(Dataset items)
==========
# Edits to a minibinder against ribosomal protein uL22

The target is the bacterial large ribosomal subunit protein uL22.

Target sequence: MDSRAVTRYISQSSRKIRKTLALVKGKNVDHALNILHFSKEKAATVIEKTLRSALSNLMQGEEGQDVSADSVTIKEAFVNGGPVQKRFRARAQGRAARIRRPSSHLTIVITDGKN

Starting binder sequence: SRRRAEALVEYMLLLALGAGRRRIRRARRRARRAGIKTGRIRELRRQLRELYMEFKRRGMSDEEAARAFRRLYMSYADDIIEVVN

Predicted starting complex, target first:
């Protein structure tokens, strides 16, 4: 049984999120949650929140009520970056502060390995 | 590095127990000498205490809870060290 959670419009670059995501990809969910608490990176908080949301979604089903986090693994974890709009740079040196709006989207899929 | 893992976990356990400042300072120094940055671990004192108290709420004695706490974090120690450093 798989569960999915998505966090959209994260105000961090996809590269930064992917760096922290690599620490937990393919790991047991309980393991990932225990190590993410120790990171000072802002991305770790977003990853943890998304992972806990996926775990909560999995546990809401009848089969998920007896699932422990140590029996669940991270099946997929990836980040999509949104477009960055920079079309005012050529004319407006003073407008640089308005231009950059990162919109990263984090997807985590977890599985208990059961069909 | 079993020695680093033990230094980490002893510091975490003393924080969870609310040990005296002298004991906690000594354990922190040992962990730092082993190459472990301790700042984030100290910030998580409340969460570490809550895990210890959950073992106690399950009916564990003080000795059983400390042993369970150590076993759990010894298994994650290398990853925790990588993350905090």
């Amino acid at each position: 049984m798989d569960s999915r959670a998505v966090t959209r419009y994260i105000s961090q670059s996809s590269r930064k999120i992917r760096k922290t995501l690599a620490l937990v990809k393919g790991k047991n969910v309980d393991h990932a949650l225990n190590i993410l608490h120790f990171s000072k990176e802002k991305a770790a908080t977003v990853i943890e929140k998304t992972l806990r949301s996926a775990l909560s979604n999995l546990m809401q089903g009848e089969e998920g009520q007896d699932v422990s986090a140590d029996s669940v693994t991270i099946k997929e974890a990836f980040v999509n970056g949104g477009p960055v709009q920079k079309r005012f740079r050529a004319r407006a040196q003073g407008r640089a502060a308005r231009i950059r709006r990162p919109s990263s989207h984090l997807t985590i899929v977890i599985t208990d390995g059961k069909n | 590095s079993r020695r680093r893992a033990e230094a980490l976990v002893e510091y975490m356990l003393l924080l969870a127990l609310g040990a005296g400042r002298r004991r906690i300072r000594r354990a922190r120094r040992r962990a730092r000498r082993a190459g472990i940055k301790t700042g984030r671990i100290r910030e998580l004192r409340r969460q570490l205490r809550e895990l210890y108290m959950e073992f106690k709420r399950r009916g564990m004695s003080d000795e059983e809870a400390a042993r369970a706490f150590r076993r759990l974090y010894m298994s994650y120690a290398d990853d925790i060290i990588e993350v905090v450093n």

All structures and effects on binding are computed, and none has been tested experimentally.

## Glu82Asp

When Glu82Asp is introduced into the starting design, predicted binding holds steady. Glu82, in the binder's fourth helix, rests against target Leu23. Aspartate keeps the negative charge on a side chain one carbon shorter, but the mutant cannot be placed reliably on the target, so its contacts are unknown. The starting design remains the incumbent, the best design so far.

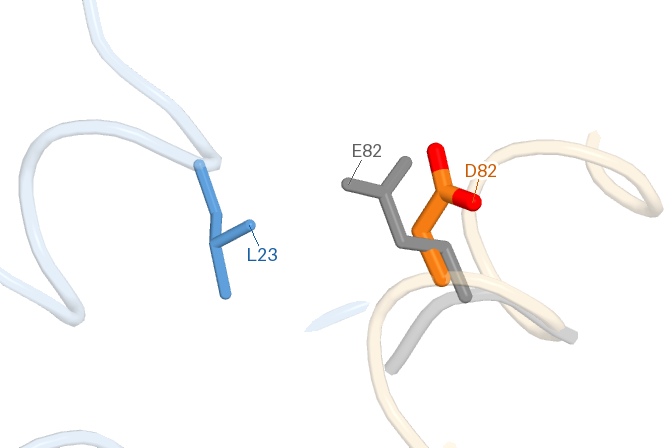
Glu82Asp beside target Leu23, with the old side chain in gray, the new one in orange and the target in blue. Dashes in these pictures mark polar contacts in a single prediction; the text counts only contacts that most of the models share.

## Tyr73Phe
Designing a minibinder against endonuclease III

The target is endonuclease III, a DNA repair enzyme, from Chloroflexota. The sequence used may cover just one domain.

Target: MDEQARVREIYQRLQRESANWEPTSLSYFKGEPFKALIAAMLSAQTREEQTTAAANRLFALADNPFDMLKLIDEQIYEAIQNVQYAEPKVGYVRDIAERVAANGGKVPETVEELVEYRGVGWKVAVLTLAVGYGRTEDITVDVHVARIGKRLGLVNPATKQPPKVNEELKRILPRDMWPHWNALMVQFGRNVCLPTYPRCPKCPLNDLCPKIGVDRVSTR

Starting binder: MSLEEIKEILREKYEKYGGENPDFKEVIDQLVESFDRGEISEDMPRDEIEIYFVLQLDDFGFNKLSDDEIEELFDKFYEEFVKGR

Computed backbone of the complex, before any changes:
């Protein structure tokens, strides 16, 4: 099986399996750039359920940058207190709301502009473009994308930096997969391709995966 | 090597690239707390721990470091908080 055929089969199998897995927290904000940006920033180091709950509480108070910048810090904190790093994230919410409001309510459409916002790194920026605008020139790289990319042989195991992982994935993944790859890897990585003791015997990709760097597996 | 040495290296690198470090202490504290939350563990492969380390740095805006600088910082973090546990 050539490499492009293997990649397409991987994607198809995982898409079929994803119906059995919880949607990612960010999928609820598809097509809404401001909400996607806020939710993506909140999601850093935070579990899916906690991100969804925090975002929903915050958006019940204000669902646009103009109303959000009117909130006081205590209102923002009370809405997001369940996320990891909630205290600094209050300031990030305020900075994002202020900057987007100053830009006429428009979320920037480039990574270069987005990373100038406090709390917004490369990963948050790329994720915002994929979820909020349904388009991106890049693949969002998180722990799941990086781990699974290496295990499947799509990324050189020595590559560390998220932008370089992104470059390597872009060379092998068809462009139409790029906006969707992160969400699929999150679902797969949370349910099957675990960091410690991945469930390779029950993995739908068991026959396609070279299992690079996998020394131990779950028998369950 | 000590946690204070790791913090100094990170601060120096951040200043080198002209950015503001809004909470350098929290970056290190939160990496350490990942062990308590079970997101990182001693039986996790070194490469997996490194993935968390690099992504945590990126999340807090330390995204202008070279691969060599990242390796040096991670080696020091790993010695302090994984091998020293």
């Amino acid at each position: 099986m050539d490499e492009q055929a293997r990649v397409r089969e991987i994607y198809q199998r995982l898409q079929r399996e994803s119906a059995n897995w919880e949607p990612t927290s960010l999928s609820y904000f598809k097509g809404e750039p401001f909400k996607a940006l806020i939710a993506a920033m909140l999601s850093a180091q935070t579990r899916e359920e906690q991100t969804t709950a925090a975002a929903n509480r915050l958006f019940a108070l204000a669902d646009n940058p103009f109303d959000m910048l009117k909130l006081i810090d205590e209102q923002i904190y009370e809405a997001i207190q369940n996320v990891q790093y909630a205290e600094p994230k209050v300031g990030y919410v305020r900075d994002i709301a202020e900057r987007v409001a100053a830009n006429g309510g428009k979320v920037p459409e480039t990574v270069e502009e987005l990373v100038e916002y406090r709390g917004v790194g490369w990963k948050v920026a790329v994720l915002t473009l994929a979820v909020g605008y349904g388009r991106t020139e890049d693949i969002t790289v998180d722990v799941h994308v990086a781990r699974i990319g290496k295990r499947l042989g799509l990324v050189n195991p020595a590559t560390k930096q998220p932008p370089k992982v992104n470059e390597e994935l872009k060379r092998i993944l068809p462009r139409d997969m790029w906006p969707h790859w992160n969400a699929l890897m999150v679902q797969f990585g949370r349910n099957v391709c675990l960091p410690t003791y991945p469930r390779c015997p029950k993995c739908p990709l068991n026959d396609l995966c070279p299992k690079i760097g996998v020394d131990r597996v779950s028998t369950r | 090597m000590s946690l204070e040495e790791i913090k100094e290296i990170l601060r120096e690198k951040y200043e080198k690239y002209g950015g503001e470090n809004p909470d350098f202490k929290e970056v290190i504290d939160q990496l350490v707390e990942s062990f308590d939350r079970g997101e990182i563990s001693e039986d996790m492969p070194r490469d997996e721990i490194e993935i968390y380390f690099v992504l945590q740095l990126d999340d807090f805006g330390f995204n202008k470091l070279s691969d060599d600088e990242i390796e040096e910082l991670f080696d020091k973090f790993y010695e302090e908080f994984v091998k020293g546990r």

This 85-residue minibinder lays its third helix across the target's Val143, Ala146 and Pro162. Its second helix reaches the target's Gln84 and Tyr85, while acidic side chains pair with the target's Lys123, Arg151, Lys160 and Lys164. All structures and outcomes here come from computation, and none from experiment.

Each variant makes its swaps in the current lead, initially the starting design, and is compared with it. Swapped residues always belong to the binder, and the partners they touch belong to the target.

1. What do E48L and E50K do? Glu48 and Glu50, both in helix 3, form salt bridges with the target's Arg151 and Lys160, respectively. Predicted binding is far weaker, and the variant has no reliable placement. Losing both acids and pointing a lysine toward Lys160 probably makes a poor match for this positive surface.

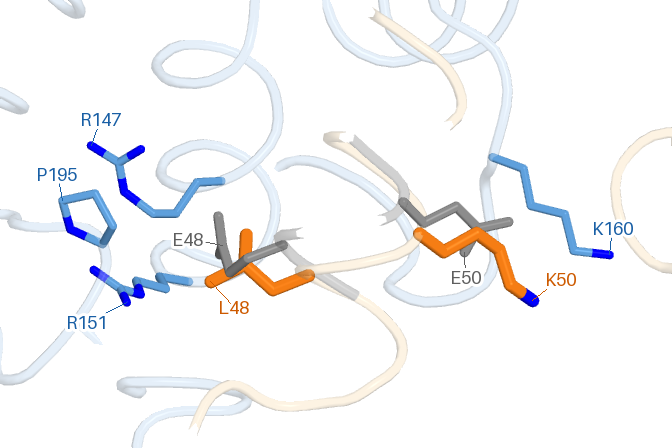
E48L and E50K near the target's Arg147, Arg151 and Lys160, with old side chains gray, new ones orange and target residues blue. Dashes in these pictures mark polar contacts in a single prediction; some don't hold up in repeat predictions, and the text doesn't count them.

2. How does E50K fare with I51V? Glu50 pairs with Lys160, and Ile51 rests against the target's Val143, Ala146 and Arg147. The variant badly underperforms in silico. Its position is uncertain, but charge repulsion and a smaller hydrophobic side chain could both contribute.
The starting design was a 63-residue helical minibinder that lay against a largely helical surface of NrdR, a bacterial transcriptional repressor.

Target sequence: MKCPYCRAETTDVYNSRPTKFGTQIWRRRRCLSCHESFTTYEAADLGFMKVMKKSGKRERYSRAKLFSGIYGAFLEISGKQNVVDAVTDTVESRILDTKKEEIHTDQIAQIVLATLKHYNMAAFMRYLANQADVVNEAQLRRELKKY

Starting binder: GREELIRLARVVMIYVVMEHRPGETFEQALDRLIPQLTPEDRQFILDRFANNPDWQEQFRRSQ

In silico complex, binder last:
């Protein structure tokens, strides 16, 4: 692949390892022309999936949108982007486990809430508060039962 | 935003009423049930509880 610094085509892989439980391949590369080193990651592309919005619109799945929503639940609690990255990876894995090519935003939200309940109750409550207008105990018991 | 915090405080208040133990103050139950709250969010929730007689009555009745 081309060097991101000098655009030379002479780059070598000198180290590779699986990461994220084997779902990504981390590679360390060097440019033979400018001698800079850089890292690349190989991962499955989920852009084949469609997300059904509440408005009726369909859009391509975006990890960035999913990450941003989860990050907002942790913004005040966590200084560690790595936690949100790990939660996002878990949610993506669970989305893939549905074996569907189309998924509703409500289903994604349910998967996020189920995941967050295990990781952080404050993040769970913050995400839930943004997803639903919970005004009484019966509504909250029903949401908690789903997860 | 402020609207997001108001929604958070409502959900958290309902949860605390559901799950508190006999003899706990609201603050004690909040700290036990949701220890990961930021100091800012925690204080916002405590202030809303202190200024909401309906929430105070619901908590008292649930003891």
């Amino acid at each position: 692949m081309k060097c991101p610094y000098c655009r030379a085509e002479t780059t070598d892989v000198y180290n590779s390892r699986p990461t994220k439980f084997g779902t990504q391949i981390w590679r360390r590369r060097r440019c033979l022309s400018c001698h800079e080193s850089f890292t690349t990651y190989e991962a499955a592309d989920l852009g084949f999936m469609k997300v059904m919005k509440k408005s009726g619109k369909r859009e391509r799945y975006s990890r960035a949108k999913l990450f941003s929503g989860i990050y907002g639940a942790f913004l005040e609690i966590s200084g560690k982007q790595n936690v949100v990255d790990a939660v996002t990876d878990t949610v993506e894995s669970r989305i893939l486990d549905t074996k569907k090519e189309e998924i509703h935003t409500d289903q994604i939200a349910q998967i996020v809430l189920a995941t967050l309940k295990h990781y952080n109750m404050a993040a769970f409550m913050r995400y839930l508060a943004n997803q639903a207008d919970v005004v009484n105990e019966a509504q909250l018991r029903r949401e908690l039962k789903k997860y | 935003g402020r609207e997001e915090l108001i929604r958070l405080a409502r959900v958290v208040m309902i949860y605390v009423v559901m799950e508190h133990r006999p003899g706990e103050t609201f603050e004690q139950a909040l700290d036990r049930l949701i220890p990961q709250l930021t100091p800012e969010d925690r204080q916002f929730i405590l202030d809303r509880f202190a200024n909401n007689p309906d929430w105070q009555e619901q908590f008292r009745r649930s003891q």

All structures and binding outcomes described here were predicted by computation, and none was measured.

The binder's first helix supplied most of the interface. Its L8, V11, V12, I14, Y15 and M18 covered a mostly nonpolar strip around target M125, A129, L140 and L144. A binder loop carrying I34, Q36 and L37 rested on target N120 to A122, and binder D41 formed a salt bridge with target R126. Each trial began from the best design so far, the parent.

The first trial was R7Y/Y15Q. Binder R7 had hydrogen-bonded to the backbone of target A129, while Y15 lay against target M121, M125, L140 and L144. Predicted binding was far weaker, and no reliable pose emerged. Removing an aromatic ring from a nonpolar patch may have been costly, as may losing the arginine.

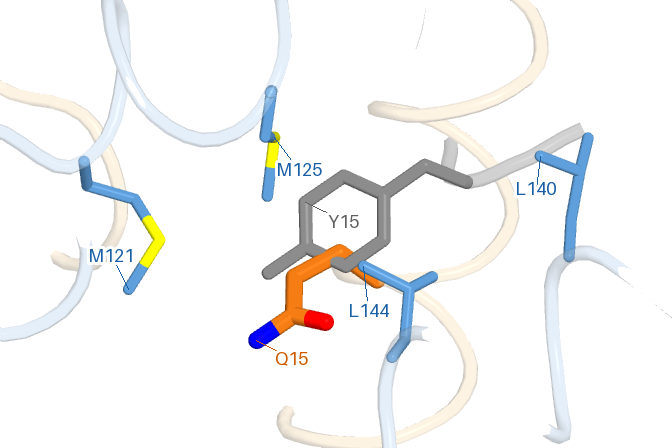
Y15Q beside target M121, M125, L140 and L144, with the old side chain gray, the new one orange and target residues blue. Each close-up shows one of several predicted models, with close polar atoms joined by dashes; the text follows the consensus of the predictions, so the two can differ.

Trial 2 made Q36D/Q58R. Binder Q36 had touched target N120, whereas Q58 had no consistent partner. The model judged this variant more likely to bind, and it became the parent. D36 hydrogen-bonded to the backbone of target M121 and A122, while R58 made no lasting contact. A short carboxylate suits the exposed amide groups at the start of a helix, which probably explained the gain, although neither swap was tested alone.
==========
#### [TASK BRIEF]
Copy down each line in the entries that has the word "pictures".

#### [FINISHED EXERCISE]
Glu82Asp beside target Leu23, with the old side chain in gray, the new one in orange and the target in blue. Dashes in these pictures mark polar contacts in a single prediction; the text counts only contacts that most of the models share.
E48L and E50K near the target's Arg147, Arg151 and Lys160, with old side chains gray, new ones orange and target residues blue. Dashes in these pictures mark polar contacts in a single prediction; some don't hold up in repeat predictions, and the text doesn't count them.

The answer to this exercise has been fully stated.